I was a little skeptical as we started our hunt. Instead of one long coral reef there was just a few rocks and small coral heads scattered around sea fans and grass. But, all is not as it appeared, as we looked closer under these rocks and found 6 small lobster and one giant one! Oh yes, I forgot to mention the two big hog fish we speared as well – more than enough food to feed the six of us. We decided that we would also have a bonfire on the small sandy area on the island, and sent Josh and Connor in first to start the fire to smoke out the no-see-ums that are on all the islands. Dressed in long pants and a long sleeve shirt and armed with plenty of rum to keep the bugs away, or at least help numb the bites, we made our way to the site of the great feast. What an awesome dinner it turned out to be! Dena had made a huge bowl of potato salad, I had made a cucumber salad and we had also brought gobs of butter and garlic to melt on the fire. We put the lobster tails in tinfoil, did the same with the fish and put them on the hot coals. To say the lobster melt in your mouth doesn’t do it justice!

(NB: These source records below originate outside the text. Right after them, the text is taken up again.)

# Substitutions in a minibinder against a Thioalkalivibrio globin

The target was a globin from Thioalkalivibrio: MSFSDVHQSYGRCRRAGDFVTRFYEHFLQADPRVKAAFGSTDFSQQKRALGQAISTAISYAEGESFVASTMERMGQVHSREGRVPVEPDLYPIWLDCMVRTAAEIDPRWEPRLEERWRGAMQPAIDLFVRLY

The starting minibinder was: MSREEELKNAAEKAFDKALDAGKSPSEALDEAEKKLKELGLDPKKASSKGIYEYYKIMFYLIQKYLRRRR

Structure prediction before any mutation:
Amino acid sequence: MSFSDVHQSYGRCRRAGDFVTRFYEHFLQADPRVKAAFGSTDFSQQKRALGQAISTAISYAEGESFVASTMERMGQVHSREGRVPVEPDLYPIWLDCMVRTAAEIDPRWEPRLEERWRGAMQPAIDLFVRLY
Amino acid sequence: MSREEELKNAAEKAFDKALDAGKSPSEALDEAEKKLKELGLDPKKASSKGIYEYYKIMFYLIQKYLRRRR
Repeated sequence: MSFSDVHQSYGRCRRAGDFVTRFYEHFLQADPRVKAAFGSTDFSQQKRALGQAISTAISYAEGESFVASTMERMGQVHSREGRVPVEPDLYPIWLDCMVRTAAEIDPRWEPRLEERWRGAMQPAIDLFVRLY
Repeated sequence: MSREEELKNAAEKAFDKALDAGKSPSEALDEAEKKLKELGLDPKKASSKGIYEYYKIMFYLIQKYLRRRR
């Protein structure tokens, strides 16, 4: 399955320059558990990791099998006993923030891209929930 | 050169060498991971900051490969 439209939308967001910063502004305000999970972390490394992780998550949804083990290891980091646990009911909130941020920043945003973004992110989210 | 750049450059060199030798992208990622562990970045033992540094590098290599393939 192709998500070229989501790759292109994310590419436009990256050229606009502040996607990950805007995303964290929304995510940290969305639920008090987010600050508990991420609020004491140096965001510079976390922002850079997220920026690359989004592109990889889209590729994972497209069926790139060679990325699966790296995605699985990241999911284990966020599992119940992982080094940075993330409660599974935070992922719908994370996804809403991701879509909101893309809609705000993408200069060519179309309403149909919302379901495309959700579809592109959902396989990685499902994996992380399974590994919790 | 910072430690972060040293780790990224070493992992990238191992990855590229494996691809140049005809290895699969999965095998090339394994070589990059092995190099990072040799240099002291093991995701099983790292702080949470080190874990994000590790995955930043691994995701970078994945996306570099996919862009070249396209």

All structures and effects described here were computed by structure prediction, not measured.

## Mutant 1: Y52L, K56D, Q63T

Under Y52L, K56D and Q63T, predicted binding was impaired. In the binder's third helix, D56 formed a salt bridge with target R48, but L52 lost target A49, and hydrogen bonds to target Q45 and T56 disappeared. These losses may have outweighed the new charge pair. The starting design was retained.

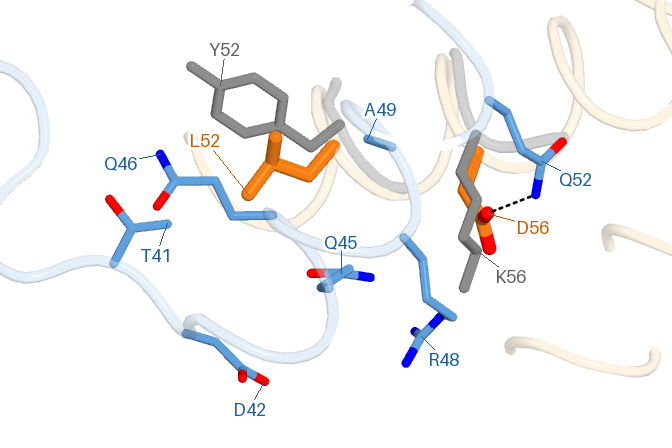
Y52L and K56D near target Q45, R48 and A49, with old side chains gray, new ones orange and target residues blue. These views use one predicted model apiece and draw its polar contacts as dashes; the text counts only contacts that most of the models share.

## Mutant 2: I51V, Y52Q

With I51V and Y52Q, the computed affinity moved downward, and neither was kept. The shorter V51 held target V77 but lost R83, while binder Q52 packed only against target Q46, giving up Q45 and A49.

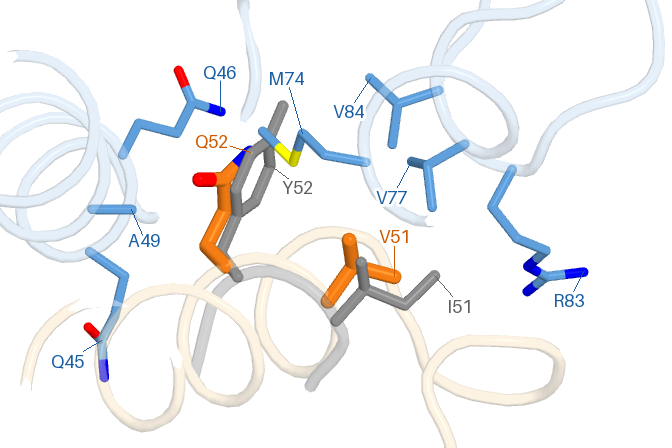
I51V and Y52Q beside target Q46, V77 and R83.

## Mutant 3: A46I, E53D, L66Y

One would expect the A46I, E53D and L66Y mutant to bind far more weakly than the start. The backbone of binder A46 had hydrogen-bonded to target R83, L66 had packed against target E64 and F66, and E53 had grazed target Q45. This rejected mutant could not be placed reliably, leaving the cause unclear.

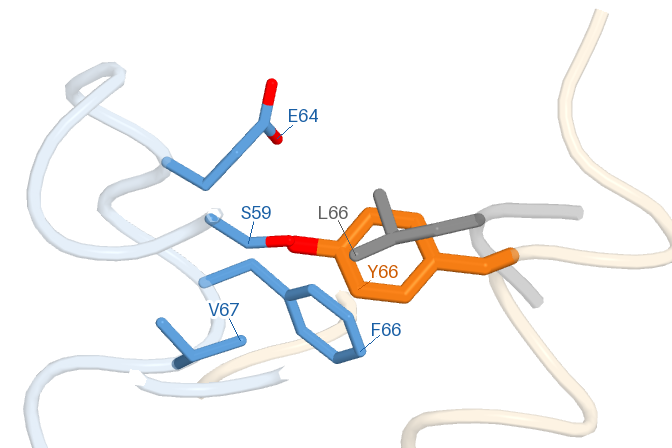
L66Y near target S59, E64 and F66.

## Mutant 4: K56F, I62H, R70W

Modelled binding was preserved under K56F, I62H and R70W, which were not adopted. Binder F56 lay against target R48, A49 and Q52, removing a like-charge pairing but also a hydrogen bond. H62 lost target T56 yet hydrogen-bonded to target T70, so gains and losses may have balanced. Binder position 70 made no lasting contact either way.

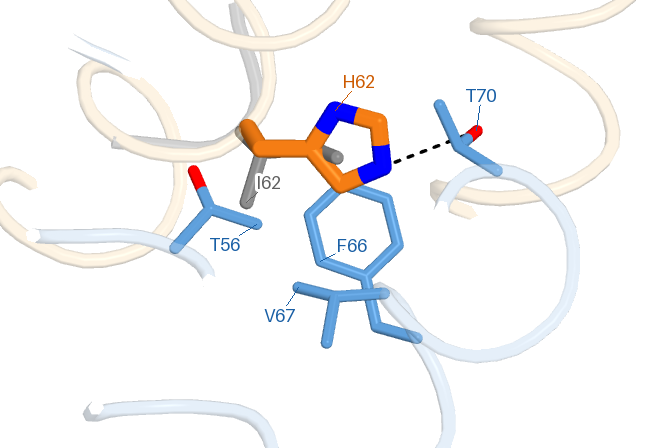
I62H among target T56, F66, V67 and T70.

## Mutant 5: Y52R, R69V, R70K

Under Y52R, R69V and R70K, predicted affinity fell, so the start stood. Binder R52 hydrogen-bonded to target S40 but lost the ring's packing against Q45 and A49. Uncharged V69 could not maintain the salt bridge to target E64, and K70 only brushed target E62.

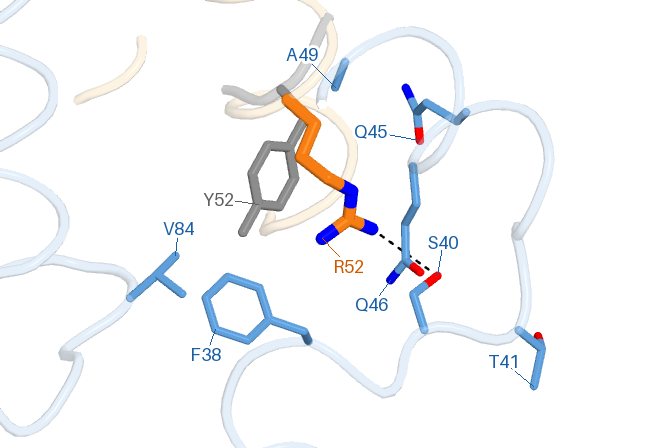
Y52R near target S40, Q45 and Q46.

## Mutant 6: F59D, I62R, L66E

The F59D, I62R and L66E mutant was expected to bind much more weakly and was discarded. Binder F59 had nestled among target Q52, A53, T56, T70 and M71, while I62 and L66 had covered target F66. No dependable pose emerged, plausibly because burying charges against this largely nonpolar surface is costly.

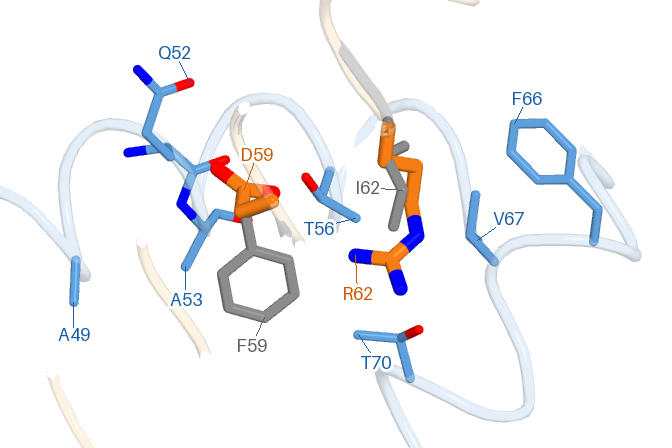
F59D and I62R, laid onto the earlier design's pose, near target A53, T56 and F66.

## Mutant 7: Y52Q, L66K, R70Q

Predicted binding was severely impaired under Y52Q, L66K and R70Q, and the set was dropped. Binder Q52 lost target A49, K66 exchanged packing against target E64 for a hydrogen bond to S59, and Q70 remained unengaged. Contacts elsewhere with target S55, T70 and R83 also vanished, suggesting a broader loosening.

The next day, we sailed to Cayo Algodon Grande. The anchorage is easy to enter, we never saw less than 10 feet of water entering into the protected lagoon that you anchor in. We chose to anchor basically at the mouth of the entrance to take advantage of the breeze blowing in, which kept the bugs at bay. There were two fishing boats also anchored in there and shortly after we arrived, they rowed over to ask if we wanted some lobster. We said sure, and brought out a small (mickey size) bottle of rum. They in return handed us a bucket of lobster tails…FIVE huge lobster tails! What a trade!
The following day, we dignied around to the north side of the island and discovered a beautiful series of beaches, all half-moon shaped with the white sand and water that went from turquoise blue to emerald green that I had been hoping for. We let Niko romp on the beach for a while and she discovered that the islands were in fact, not uninhabited. Away from the perfect beach, the mangroves were the homes to many, many iguanas and juantas which look like muskrats! Niko rushed in after them, barking and yipping, and luckily, not catching them. We went back to the boat to get the rest of the gang and our supplies (i.e. snacks, beverages and our trusty water floaties). We dignied to a different place and had a great beach day!
We got up early the next morning and sailed over to Cayo Cuervo. The weather has been fairly settled, so we anchored in front of a reef and a little farther away from land so the bugs would stay away. We jumped in the skiff and checked out the reef on the northwest side of the island. The water was pretty clear and the coral much prettier than the other Cays. We didn’t spear any lobster or fish, but we have so much in the freezer, we really weren’t looking very hard for it!
The next morning we got another early start and sailed to Cayo Zaza de Fuera. This is another mangrove Cay and we really only stopped here to rest for the night before heading to Casdila in the morning.